# Exercise aim
Figure out how many lines of the material below contain the word "regulator". Answer with the number only.

========

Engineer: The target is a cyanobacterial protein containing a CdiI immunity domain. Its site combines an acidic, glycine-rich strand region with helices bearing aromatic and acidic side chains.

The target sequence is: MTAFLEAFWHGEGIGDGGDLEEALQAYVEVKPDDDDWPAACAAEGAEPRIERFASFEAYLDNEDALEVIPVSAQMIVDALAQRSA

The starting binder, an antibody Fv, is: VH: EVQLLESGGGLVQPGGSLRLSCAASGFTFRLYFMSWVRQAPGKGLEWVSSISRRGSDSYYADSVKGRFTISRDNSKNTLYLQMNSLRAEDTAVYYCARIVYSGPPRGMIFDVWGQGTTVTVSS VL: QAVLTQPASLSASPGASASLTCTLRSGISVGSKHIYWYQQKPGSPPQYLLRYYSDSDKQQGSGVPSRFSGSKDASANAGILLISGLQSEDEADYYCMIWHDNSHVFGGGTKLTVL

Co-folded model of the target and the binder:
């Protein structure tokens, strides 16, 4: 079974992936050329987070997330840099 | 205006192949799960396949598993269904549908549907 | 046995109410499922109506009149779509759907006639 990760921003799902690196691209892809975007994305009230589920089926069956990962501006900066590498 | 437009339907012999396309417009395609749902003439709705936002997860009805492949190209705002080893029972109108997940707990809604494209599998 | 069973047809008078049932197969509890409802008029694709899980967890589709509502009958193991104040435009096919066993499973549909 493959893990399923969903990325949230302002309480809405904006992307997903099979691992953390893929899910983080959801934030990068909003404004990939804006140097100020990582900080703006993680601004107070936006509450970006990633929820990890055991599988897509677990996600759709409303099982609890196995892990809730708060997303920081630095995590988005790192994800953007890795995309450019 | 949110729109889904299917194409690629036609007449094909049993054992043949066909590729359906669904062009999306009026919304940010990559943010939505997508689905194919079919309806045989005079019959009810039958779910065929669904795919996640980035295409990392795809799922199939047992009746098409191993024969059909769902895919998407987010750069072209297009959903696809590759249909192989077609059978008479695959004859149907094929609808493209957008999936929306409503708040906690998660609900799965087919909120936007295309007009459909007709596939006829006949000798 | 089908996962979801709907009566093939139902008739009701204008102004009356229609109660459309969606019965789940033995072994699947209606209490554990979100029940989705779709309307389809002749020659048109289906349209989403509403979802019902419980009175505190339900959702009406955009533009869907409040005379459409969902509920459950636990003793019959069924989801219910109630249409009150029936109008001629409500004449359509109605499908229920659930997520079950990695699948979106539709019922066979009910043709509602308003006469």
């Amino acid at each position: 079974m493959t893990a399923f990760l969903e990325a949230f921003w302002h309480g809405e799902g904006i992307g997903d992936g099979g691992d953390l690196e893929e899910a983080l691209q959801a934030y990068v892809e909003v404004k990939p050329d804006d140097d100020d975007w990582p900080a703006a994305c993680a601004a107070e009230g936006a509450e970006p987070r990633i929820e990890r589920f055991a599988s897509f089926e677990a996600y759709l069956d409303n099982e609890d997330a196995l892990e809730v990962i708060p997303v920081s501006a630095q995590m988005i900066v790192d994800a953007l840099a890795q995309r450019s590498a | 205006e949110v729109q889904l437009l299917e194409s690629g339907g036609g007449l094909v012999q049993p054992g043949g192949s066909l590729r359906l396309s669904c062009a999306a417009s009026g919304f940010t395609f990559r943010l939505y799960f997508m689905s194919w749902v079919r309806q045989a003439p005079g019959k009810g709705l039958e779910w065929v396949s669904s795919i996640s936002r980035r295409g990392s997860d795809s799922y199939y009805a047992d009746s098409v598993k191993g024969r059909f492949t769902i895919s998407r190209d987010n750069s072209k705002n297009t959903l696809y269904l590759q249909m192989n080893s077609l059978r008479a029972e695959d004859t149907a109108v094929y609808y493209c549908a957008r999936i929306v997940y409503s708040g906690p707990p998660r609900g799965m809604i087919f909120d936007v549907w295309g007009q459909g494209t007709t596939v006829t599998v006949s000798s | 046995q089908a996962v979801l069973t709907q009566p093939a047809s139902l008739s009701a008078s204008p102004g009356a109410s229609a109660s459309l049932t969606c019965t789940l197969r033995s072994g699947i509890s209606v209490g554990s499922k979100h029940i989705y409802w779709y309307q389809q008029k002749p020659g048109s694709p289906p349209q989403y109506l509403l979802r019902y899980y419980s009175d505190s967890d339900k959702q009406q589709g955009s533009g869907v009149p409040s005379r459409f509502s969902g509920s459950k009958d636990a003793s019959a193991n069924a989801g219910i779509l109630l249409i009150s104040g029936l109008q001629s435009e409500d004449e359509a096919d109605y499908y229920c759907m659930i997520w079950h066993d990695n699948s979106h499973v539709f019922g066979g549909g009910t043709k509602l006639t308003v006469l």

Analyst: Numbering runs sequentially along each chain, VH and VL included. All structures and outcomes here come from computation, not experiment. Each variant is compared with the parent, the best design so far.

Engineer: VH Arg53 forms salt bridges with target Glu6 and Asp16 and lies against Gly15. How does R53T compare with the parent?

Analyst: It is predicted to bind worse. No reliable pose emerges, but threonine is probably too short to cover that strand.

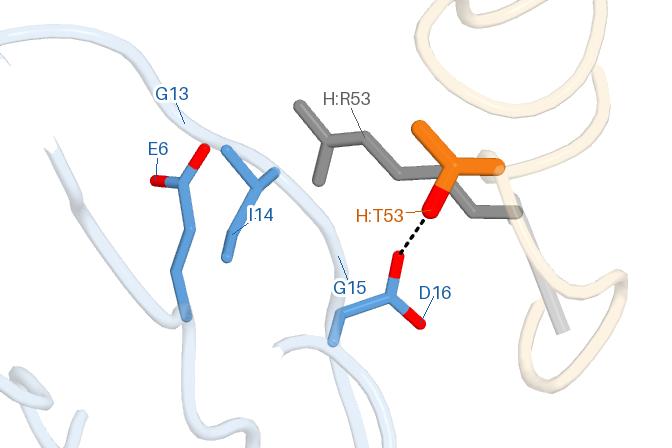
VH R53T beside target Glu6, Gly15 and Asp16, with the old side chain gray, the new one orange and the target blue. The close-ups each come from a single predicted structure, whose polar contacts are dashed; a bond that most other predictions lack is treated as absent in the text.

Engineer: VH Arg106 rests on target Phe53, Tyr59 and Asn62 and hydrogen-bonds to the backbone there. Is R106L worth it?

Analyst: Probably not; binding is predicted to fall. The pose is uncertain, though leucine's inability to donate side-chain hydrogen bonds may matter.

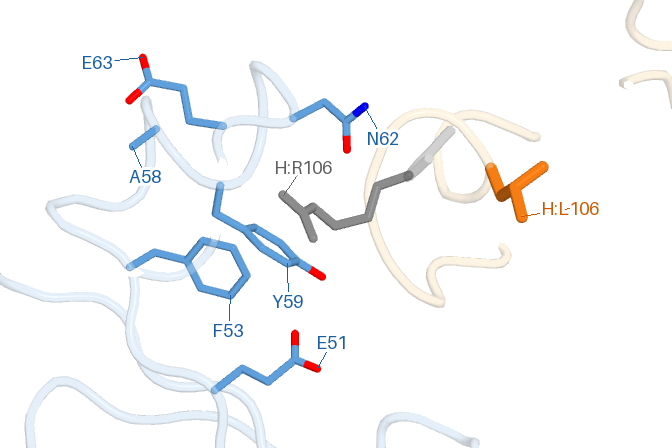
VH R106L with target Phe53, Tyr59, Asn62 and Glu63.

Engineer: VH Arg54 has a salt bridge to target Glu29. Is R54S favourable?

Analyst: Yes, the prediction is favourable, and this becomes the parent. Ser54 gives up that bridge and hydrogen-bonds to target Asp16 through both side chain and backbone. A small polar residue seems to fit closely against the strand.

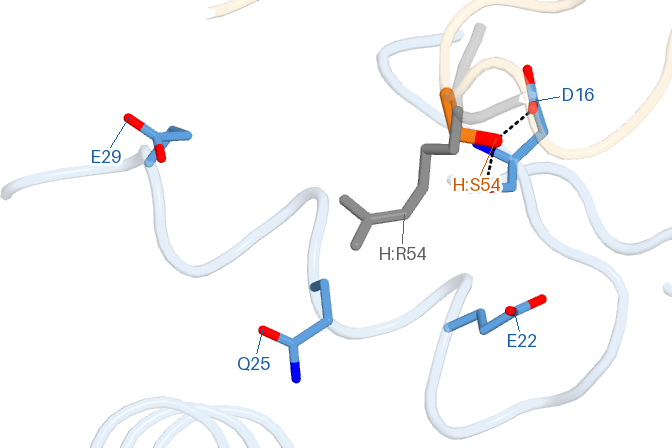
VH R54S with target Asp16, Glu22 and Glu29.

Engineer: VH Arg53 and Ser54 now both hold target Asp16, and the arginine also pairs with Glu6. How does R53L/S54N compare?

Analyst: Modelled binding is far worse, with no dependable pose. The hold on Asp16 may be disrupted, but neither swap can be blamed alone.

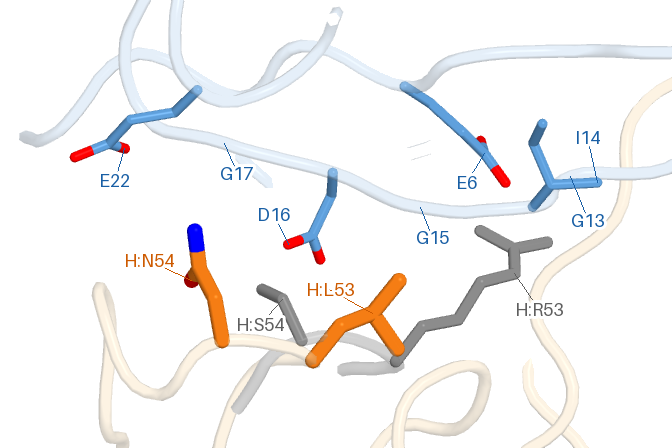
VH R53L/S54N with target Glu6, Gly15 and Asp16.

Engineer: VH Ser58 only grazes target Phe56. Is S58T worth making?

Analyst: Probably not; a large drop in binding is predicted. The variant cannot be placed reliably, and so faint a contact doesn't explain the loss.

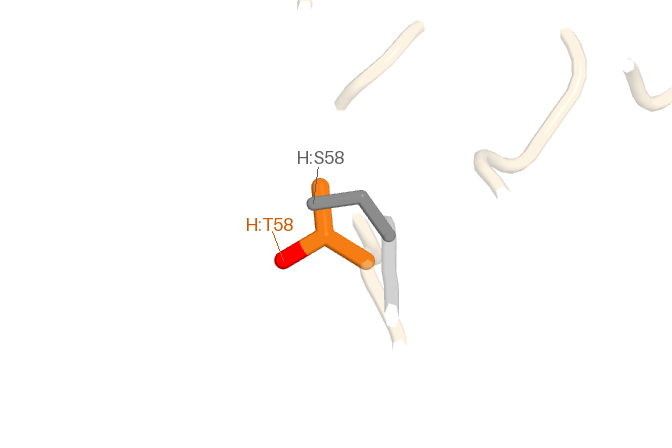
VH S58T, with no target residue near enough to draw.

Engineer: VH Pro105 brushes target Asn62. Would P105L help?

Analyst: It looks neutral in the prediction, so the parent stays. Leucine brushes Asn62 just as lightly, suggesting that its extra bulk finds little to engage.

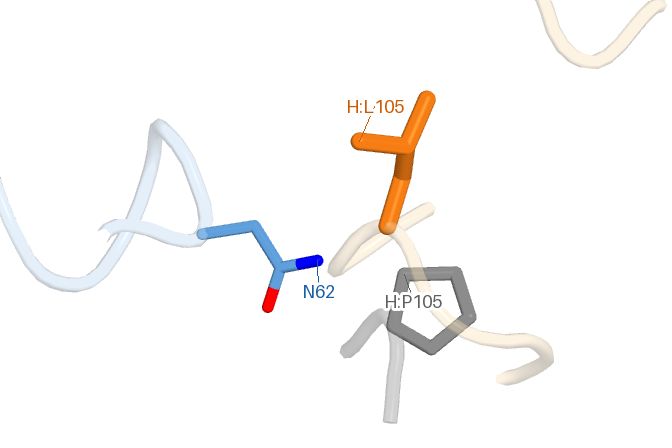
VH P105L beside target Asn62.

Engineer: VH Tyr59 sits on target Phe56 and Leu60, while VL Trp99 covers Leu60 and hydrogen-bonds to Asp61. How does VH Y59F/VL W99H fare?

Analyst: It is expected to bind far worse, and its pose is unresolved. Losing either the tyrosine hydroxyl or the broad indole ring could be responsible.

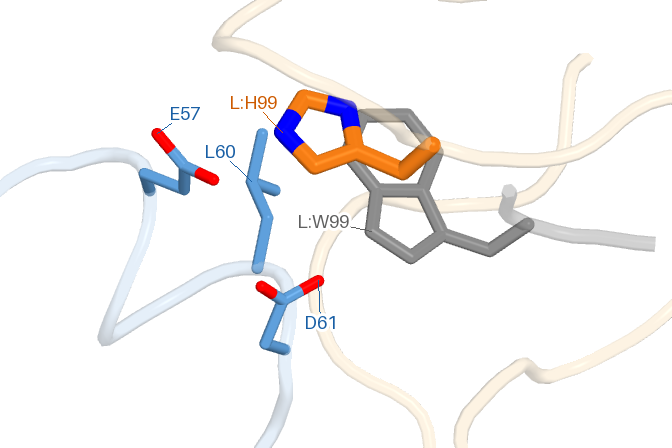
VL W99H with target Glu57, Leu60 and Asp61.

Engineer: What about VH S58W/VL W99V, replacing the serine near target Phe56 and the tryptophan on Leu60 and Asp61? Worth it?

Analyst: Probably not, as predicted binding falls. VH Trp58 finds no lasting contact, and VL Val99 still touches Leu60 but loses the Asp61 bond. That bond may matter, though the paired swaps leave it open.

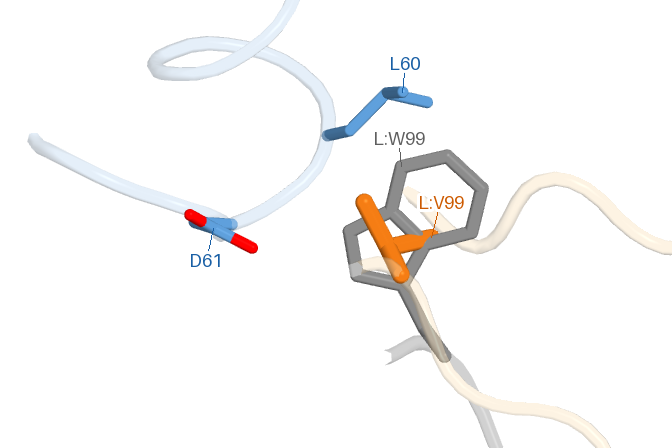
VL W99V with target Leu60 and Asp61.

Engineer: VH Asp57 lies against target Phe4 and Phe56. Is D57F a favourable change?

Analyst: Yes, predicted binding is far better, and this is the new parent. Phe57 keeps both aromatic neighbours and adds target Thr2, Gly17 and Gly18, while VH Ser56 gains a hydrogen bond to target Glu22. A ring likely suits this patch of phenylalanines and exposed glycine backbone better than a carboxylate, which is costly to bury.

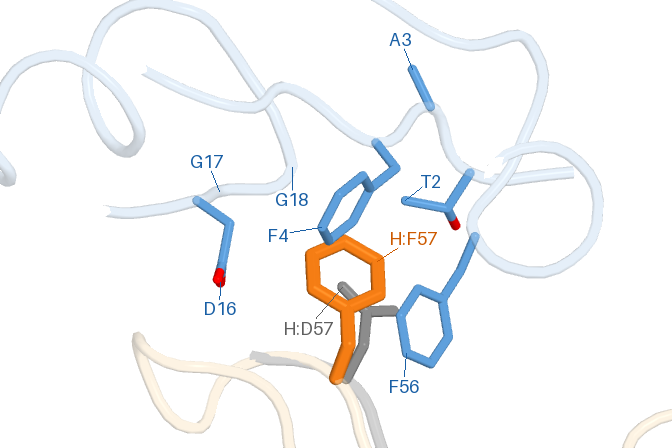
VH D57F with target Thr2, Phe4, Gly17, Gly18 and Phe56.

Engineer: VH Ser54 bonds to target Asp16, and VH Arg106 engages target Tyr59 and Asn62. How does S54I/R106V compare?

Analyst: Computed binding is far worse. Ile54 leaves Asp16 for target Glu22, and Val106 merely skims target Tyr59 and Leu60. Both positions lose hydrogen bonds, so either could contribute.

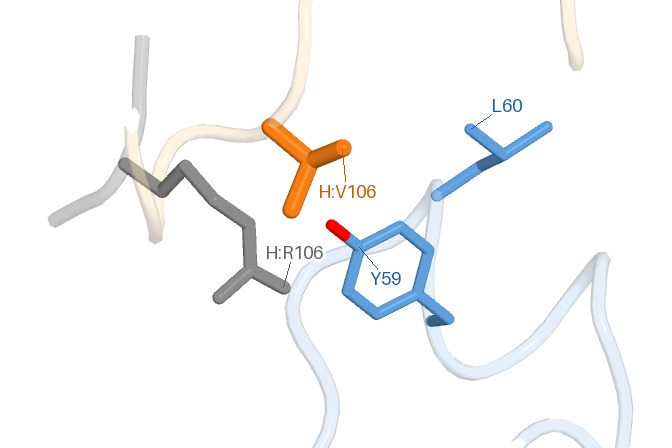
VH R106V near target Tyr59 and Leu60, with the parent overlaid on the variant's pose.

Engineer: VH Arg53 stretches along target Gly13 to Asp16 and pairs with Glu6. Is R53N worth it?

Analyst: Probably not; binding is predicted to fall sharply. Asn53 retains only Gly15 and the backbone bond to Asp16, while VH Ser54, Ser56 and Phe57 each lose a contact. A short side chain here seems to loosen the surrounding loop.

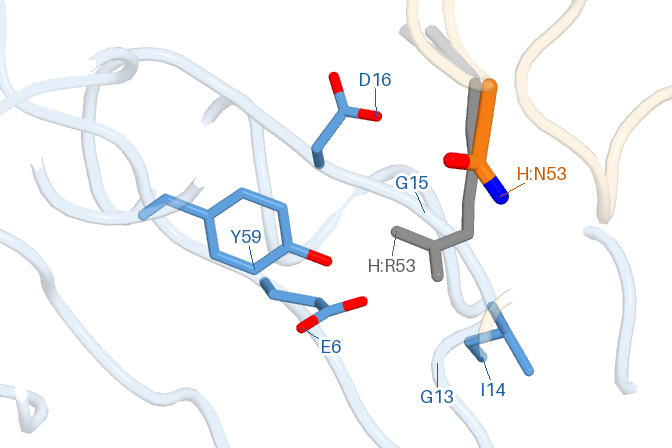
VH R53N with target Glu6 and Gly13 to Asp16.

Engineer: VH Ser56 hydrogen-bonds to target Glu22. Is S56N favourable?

========

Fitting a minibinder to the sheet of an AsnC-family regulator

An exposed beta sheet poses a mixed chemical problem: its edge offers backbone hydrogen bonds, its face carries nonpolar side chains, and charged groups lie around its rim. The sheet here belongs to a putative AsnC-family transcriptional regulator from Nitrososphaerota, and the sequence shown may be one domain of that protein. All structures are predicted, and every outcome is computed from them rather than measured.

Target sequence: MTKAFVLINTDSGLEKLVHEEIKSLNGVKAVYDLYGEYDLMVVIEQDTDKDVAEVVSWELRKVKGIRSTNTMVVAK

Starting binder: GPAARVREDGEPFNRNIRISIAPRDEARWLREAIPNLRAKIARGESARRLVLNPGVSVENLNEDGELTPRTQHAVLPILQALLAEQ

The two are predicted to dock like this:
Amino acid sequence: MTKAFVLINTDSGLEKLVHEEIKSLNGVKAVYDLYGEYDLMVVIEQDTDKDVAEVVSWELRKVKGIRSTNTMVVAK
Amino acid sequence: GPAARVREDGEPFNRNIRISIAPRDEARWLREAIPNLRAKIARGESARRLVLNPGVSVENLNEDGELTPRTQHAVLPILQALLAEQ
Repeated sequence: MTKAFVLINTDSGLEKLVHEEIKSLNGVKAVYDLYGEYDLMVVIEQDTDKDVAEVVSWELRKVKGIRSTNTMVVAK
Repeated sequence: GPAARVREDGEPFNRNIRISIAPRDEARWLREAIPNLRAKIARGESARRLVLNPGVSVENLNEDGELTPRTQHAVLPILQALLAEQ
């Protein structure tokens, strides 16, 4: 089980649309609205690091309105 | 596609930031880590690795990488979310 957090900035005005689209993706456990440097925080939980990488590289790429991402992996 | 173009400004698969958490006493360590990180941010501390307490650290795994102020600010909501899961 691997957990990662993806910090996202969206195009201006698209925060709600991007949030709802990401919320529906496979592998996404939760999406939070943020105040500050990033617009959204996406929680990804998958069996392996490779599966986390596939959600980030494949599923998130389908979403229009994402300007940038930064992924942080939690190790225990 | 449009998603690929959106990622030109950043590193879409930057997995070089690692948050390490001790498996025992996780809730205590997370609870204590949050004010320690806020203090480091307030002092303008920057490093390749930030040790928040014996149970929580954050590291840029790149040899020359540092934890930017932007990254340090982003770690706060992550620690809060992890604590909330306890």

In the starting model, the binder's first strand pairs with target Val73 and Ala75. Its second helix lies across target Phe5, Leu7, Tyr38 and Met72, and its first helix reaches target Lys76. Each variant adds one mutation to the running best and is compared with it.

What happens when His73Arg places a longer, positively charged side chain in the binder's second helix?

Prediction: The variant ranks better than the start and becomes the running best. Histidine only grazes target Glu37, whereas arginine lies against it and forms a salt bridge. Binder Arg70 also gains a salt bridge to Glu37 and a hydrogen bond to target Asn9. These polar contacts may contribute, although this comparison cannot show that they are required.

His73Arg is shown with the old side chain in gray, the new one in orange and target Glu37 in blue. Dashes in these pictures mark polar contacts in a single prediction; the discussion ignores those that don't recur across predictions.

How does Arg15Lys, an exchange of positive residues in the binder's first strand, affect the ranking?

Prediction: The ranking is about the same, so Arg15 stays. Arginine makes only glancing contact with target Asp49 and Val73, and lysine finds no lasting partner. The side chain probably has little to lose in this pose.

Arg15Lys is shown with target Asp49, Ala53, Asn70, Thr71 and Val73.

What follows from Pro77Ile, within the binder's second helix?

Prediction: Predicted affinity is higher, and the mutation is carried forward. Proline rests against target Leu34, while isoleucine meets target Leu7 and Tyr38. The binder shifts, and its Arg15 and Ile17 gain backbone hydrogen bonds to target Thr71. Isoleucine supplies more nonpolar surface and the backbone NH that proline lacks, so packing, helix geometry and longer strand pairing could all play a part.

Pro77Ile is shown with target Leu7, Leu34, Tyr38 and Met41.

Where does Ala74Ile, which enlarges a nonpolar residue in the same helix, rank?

========

# Solution for this problem
2